(Records from a dataset)
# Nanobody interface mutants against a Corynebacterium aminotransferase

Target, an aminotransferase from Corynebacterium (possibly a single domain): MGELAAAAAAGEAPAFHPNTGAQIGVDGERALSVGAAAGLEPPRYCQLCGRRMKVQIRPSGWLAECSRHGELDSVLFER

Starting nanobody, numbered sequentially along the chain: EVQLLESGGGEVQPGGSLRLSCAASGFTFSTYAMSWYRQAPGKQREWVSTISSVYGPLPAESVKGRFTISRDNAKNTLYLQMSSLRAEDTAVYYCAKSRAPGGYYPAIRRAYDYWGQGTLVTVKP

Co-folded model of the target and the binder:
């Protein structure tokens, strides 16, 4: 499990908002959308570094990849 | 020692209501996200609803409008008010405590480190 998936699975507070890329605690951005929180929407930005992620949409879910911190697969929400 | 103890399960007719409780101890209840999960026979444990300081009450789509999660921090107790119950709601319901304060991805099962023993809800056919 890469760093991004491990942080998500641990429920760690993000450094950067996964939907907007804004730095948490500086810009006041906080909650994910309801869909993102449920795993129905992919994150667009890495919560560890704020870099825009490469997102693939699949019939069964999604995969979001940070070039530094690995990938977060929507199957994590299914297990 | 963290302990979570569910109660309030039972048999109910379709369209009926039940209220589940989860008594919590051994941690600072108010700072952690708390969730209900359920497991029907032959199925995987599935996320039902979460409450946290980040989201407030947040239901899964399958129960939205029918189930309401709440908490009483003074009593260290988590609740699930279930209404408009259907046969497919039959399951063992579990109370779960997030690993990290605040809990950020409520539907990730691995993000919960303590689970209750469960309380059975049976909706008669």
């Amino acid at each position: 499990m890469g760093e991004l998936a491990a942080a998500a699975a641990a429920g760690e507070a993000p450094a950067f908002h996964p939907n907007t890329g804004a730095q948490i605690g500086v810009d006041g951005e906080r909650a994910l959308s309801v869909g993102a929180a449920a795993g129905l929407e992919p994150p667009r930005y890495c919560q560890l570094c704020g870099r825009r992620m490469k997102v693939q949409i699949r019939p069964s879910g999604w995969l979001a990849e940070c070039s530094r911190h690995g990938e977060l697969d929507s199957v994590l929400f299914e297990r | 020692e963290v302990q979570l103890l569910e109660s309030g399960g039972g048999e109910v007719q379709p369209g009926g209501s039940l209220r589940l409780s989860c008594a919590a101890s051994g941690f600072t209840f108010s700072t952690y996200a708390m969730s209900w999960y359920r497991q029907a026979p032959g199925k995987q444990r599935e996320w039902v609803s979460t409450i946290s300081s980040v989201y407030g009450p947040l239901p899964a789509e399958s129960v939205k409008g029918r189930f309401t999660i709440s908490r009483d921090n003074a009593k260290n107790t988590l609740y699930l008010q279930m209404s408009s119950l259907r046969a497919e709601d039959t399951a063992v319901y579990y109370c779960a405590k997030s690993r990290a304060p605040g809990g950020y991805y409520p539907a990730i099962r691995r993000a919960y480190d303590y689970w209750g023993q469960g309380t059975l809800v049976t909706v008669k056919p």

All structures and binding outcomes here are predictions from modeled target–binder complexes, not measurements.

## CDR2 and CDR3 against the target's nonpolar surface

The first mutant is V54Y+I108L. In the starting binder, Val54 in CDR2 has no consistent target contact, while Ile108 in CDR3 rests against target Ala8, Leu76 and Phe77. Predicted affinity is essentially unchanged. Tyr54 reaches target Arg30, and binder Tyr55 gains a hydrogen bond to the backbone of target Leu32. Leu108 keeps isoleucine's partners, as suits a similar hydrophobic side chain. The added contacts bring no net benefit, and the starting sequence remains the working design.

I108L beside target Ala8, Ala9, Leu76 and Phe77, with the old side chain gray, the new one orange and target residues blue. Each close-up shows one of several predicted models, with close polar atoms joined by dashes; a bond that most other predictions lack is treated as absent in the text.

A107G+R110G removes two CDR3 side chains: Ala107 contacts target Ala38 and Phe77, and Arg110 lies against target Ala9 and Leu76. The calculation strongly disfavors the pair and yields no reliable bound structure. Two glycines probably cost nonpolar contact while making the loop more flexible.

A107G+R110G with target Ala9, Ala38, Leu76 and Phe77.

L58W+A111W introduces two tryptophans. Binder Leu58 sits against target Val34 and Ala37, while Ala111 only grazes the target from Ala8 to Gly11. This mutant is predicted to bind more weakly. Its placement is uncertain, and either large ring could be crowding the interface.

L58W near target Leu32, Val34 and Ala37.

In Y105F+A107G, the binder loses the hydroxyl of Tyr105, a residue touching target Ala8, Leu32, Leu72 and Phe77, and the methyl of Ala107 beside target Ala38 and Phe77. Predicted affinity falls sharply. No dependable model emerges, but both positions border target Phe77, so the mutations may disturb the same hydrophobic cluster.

### WHAT THIS TASK INVOLVES
All lines above containing the string "while" are to be collected.

### SOLVED EXERCISE
The first mutant is V54Y+I108L. In the starting binder, Val54 in CDR2 has no consistent target contact, while Ile108 in CDR3 rests against target Ala8, Leu76 and Phe77. Predicted affinity is essentially unchanged. Tyr54 reaches target Arg30, and binder Tyr55 gains a hydrogen bond to the backbone of target Leu32. Leu108 keeps isoleucine's partners, as suits a similar hydrophobic side chain. The added contacts bring no net benefit, and the starting sequence remains the working design.
A107G+R110G removes two CDR3 side chains: Ala107 contacts target Ala38 and Phe77, and Arg110 lies against target Ala9 and Leu76. The calculation strongly disfavors the pair and yields no reliable bound structure. Two glycines probably cost nonpolar contact while making the loop more flexible.
L58W+A111W introduces two tryptophans. Binder Leu58 sits against target Val34 and Ala37, while Ala111 only grazes the target from Ala8 to Gly11. This mutant is predicted to bind more weakly. Its placement is uncertain, and either large ring could be crowding the interface.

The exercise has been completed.